> _What is required_:
Return the lines of the material below exactly, beginning with the line that has "F101Y and I102G" in it and finishing with the line that has "I102P and A106G" in it. Leave all pictures aside.

> _Dataset records_:

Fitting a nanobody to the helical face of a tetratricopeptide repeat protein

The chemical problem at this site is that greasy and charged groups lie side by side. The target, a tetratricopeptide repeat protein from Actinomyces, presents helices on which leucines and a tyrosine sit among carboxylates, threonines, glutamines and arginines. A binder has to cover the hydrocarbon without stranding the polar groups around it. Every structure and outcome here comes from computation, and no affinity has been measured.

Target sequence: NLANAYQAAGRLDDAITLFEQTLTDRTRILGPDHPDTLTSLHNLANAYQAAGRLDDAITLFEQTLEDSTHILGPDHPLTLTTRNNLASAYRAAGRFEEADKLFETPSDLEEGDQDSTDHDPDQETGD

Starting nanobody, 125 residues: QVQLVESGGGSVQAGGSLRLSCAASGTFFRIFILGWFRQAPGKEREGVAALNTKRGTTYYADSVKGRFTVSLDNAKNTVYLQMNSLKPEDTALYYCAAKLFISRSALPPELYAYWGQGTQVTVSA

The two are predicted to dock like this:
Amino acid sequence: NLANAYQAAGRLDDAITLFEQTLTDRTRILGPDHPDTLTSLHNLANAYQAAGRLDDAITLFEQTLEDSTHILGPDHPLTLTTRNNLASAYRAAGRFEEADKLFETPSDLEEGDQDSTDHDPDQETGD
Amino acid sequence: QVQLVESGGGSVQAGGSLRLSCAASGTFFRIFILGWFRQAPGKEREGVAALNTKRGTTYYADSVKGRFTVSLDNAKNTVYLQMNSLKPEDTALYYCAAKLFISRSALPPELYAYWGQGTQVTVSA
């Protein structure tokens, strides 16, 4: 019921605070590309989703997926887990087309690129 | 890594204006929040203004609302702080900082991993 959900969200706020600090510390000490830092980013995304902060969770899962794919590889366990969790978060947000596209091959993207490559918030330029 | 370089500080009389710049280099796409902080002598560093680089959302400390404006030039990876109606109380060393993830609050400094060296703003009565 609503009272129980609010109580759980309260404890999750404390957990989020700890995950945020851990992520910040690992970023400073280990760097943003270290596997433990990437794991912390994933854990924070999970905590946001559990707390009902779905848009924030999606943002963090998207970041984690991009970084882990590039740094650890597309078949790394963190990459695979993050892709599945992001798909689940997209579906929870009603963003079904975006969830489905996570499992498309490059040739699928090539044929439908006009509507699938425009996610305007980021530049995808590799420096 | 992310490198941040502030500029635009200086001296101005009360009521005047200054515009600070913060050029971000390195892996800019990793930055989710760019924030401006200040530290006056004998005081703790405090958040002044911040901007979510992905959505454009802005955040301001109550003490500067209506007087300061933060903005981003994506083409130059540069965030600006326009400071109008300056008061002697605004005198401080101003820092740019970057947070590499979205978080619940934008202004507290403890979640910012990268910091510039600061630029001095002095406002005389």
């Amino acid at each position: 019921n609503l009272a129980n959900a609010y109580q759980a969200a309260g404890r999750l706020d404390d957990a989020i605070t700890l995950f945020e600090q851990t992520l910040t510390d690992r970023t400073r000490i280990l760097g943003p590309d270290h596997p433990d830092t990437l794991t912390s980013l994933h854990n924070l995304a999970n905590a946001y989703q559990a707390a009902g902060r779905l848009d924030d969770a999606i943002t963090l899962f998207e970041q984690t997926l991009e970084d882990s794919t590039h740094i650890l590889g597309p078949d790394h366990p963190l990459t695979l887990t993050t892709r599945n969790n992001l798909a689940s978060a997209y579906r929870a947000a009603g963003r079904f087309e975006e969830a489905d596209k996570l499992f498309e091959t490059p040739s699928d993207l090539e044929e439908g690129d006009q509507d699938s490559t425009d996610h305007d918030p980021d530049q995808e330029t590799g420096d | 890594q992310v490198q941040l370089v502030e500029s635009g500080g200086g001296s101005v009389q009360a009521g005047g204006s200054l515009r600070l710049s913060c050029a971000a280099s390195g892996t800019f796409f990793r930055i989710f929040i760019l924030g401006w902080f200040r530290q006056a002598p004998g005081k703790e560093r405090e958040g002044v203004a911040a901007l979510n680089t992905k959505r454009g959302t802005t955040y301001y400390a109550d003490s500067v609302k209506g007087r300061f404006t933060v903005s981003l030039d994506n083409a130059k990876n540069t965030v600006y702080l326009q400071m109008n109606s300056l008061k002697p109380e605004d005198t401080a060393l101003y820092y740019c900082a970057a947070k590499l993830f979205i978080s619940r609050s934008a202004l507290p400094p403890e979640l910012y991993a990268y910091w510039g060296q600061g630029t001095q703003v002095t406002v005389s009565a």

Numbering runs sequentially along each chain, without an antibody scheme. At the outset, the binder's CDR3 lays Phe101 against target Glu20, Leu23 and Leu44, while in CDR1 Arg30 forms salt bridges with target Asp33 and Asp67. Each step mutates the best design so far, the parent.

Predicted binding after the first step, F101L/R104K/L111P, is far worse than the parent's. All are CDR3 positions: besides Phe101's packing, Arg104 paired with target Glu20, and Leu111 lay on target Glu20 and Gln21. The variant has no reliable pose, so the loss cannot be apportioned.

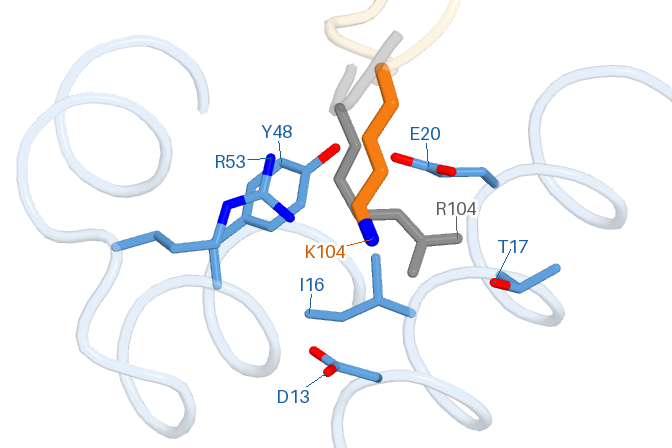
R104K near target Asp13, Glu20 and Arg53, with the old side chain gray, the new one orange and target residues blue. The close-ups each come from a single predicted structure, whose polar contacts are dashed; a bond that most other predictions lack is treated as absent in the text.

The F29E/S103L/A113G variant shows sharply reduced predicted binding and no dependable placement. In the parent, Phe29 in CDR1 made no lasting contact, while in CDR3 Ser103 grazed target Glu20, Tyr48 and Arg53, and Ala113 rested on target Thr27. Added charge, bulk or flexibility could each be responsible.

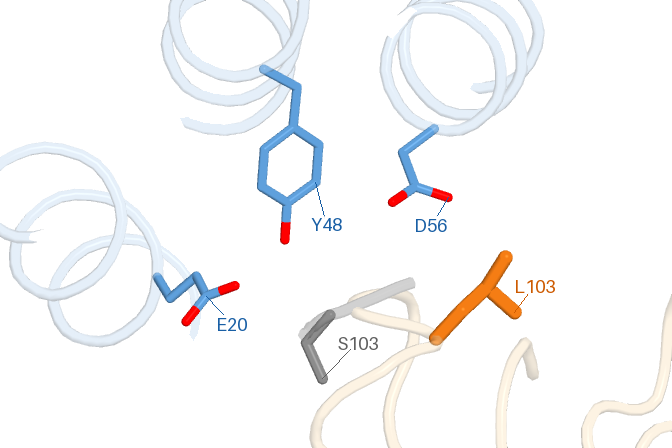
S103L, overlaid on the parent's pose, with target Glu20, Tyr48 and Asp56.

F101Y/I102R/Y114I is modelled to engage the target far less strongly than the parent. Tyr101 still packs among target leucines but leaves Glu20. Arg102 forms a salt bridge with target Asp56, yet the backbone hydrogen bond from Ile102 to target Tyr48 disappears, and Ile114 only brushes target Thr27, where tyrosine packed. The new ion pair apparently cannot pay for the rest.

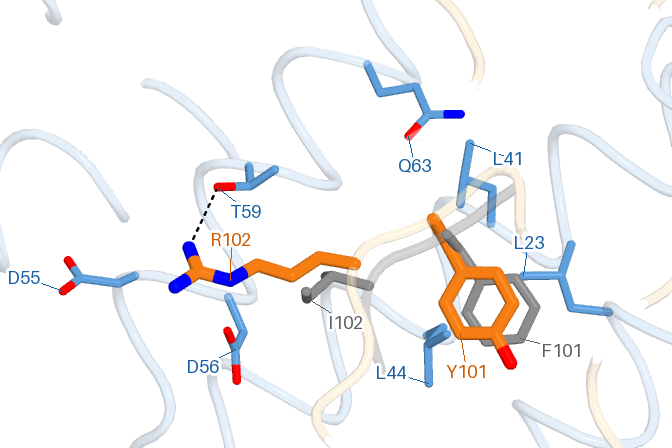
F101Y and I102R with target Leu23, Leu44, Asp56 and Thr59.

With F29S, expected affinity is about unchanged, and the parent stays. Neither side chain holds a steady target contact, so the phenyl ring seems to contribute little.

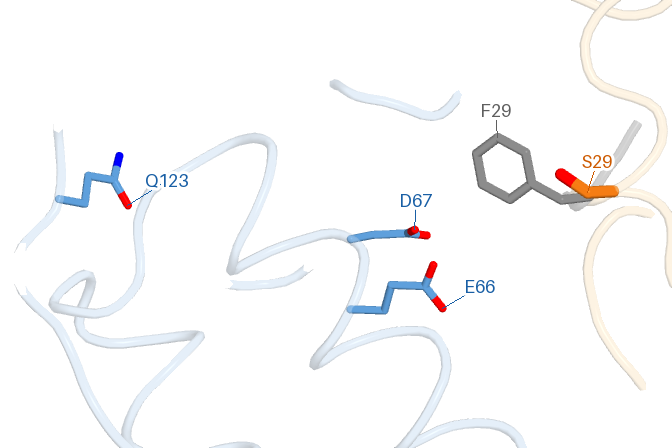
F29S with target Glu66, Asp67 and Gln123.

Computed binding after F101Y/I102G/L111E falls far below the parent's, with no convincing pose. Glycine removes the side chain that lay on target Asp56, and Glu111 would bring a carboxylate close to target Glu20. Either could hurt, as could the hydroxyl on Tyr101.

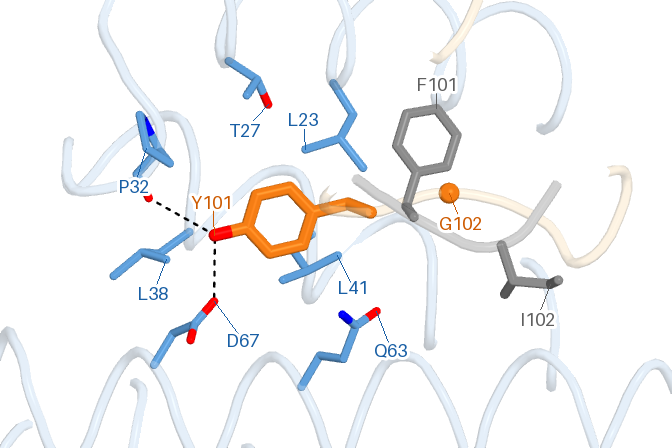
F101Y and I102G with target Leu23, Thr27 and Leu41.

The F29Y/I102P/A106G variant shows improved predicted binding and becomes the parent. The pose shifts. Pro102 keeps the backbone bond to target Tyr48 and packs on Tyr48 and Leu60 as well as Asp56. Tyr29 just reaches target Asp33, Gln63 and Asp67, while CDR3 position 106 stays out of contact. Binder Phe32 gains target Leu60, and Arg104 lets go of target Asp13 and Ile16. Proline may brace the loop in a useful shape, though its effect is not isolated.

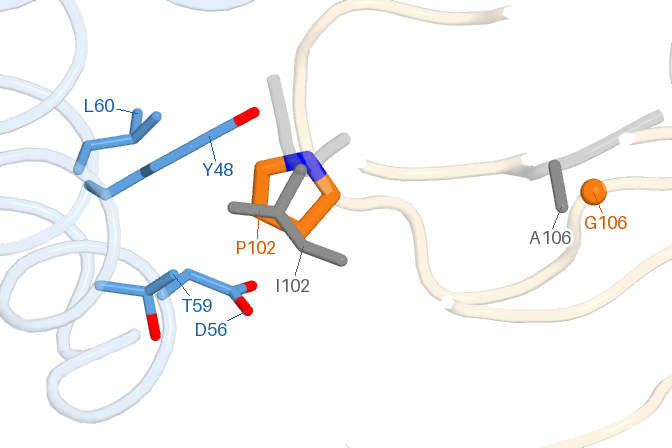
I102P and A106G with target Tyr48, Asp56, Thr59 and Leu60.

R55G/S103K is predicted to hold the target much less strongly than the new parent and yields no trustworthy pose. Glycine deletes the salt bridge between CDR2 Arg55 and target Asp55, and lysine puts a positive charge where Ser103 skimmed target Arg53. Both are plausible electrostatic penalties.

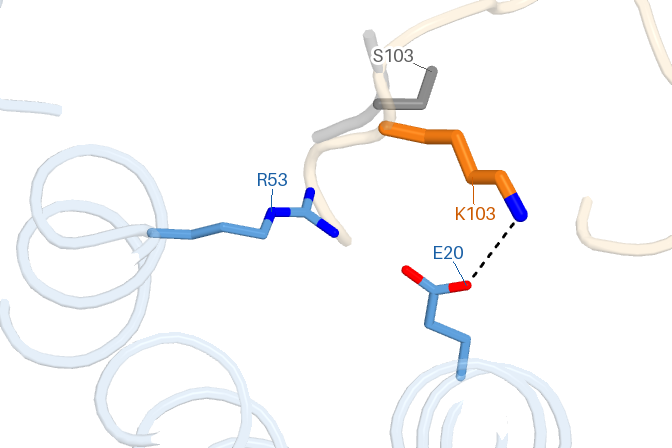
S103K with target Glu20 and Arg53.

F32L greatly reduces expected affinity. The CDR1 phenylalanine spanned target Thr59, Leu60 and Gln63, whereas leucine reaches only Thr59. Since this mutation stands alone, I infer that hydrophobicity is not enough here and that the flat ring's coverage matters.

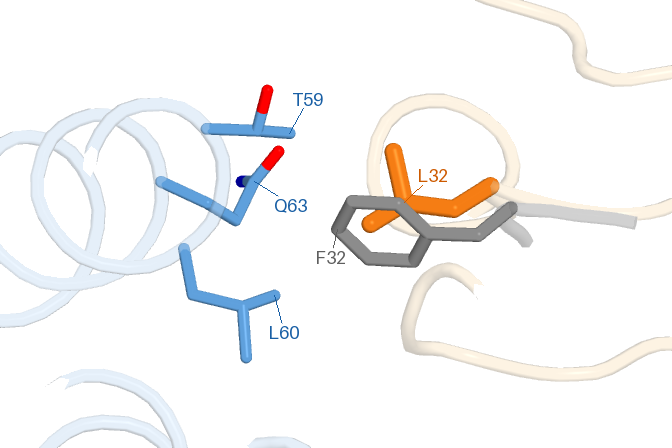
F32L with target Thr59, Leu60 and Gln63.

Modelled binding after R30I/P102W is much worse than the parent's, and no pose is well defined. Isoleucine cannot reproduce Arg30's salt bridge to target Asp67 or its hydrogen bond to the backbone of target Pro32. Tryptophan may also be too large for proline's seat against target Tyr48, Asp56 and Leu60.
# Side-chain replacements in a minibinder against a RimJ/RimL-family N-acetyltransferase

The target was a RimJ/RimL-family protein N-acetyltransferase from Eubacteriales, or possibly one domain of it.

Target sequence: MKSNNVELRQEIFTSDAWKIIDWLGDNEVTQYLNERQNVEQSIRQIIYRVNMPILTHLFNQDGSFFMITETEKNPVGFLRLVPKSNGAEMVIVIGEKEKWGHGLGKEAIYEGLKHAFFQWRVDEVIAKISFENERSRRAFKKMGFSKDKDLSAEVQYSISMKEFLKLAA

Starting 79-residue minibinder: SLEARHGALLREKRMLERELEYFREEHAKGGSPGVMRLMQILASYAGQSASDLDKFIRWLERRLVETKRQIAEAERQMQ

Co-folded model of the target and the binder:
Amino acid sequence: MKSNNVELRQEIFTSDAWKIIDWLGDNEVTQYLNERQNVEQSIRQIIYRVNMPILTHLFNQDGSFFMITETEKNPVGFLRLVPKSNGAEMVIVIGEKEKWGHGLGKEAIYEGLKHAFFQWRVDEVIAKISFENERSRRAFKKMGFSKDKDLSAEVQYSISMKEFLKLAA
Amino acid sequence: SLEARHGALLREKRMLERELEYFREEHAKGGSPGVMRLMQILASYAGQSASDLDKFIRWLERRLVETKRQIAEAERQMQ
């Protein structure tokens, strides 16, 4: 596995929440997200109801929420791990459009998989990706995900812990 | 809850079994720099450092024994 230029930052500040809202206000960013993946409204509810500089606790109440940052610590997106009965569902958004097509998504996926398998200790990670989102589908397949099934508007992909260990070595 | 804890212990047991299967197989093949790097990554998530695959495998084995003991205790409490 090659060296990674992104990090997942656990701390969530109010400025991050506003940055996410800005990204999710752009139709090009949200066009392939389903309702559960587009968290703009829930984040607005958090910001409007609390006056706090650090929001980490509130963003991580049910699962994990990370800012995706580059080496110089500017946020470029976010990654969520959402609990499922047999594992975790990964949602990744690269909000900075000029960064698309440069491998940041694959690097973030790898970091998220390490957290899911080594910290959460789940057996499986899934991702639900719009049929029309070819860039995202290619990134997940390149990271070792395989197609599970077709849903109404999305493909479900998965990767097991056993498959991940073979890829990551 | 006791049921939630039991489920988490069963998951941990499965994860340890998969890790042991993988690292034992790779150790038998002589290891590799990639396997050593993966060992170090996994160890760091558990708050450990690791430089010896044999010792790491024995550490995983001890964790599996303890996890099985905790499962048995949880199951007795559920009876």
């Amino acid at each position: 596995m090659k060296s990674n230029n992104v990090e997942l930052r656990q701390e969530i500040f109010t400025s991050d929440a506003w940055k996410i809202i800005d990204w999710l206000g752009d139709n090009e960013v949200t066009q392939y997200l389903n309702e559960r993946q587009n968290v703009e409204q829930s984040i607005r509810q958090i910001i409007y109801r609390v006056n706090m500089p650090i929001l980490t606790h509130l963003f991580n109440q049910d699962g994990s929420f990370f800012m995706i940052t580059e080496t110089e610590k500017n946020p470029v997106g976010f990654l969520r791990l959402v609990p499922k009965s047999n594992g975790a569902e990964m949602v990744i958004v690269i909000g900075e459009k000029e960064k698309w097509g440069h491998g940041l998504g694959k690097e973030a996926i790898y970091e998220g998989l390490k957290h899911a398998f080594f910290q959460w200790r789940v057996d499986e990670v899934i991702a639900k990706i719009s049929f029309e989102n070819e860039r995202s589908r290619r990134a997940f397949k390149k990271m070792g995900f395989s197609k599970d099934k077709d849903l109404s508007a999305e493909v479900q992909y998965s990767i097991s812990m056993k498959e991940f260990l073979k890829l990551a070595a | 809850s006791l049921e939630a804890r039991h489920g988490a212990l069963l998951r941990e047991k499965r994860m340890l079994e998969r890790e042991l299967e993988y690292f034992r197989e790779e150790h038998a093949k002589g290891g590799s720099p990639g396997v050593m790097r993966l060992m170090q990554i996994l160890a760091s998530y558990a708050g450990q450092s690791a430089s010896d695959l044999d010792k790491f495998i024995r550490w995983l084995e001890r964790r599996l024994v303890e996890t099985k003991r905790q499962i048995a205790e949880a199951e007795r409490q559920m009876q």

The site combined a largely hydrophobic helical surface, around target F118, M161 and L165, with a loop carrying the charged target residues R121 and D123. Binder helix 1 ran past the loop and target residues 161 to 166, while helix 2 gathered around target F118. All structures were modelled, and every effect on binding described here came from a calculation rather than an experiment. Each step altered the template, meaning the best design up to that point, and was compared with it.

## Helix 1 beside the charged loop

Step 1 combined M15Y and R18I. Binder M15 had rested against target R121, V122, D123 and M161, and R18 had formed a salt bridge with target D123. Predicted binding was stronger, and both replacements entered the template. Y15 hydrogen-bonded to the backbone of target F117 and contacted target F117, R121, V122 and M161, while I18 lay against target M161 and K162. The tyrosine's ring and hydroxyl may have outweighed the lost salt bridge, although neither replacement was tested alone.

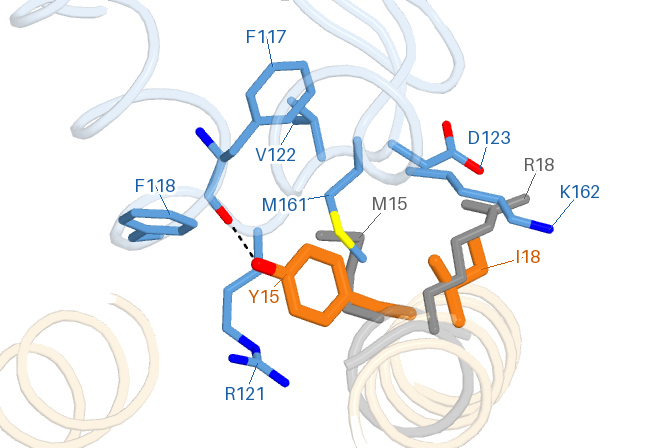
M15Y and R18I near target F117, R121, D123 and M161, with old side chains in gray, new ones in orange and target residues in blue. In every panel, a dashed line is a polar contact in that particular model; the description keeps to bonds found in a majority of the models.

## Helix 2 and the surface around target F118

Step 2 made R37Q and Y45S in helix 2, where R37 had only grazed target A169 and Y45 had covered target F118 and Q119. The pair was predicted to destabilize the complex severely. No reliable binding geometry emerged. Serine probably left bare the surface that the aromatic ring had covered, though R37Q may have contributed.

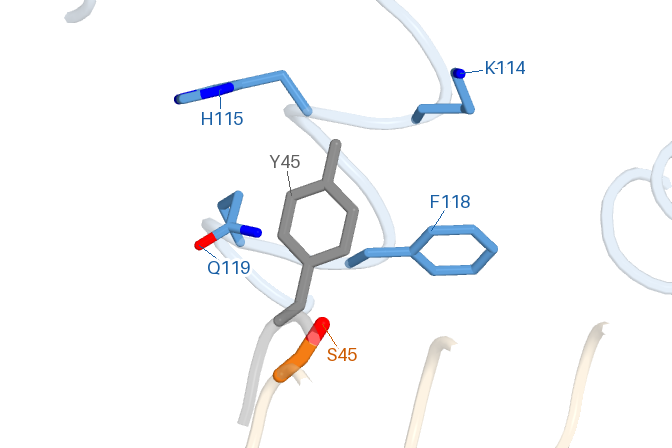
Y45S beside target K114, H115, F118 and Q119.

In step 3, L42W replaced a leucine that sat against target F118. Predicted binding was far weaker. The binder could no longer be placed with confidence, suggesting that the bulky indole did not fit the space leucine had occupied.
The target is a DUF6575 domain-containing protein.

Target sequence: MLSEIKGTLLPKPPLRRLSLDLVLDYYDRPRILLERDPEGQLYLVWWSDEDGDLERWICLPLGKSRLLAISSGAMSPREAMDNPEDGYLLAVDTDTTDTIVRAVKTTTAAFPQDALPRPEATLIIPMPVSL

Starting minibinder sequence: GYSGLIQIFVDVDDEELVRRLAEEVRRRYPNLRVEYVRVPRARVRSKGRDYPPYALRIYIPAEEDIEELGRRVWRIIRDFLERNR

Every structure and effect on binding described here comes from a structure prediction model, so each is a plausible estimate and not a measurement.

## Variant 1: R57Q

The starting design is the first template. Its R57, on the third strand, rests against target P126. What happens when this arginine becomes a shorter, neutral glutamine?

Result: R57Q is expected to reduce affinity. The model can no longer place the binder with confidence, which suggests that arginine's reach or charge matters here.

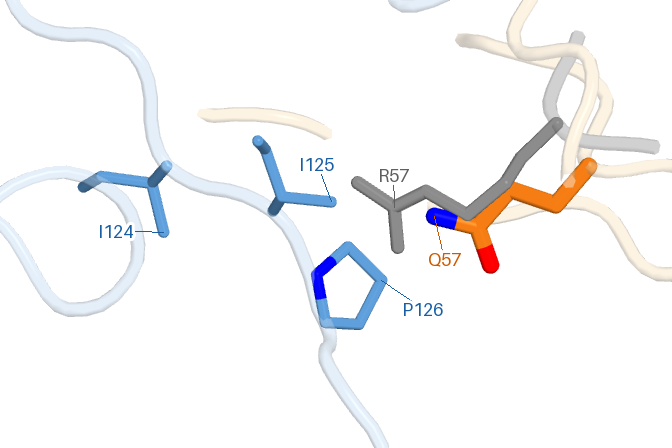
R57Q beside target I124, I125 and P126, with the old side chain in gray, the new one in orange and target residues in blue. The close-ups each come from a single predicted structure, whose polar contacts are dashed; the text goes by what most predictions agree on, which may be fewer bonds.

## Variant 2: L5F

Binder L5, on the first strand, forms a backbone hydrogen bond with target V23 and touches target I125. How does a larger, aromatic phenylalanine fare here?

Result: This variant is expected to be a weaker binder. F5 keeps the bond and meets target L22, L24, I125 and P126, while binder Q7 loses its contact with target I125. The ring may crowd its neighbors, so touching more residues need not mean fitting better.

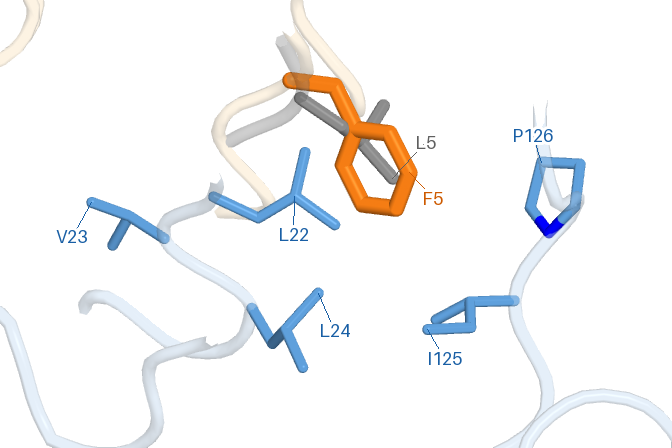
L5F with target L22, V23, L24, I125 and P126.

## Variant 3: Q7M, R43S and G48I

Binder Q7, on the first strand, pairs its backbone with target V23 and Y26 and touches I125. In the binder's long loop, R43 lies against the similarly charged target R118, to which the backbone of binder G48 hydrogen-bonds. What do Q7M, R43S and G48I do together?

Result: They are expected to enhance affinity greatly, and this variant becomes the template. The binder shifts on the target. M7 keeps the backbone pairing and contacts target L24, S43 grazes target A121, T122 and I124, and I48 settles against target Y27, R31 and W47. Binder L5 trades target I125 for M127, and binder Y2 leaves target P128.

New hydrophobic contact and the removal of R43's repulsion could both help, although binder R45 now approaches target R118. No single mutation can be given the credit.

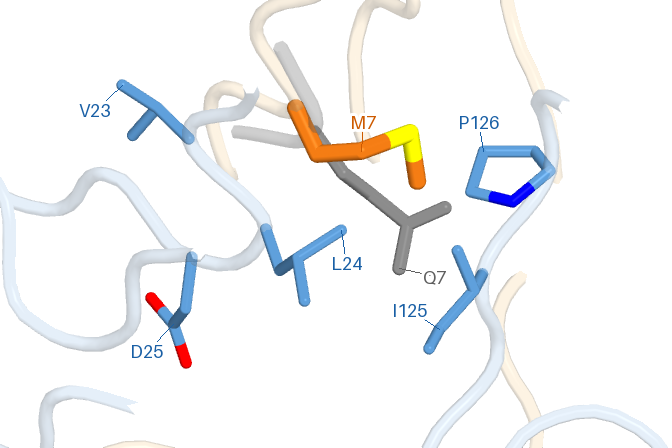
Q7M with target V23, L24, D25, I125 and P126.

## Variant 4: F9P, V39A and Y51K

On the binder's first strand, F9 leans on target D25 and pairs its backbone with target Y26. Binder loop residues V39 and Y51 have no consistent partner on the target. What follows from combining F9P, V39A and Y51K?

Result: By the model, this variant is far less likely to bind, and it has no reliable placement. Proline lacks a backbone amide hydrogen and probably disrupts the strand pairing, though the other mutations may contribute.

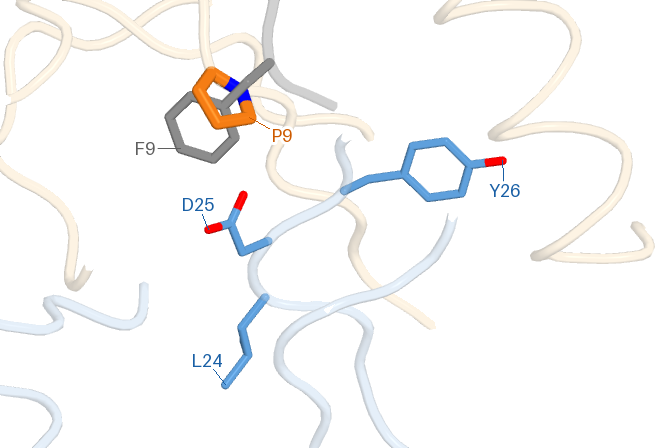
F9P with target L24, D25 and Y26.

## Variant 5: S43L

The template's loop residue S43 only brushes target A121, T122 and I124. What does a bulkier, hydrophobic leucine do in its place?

> _Exercise result_:
F101Y and I102G with target Leu23, Thr27 and Leu41.

The F29Y/I102P/A106G variant shows improved predicted binding and becomes the parent. The pose shifts. Pro102 keeps the backbone bond to target Tyr48 and packs on Tyr48 and Leu60 as well as Asp56. Tyr29 just reaches target Asp33, Gln63 and Asp67, while CDR3 position 106 stays out of contact. Binder Phe32 gains target Leu60, and Arg104 lets go of target Asp13 and Ile16. Proline may brace the loop in a useful shape, though its effect is not isolated.

I102P and A106G with target Tyr48, Asp56, Thr59 and Leu60.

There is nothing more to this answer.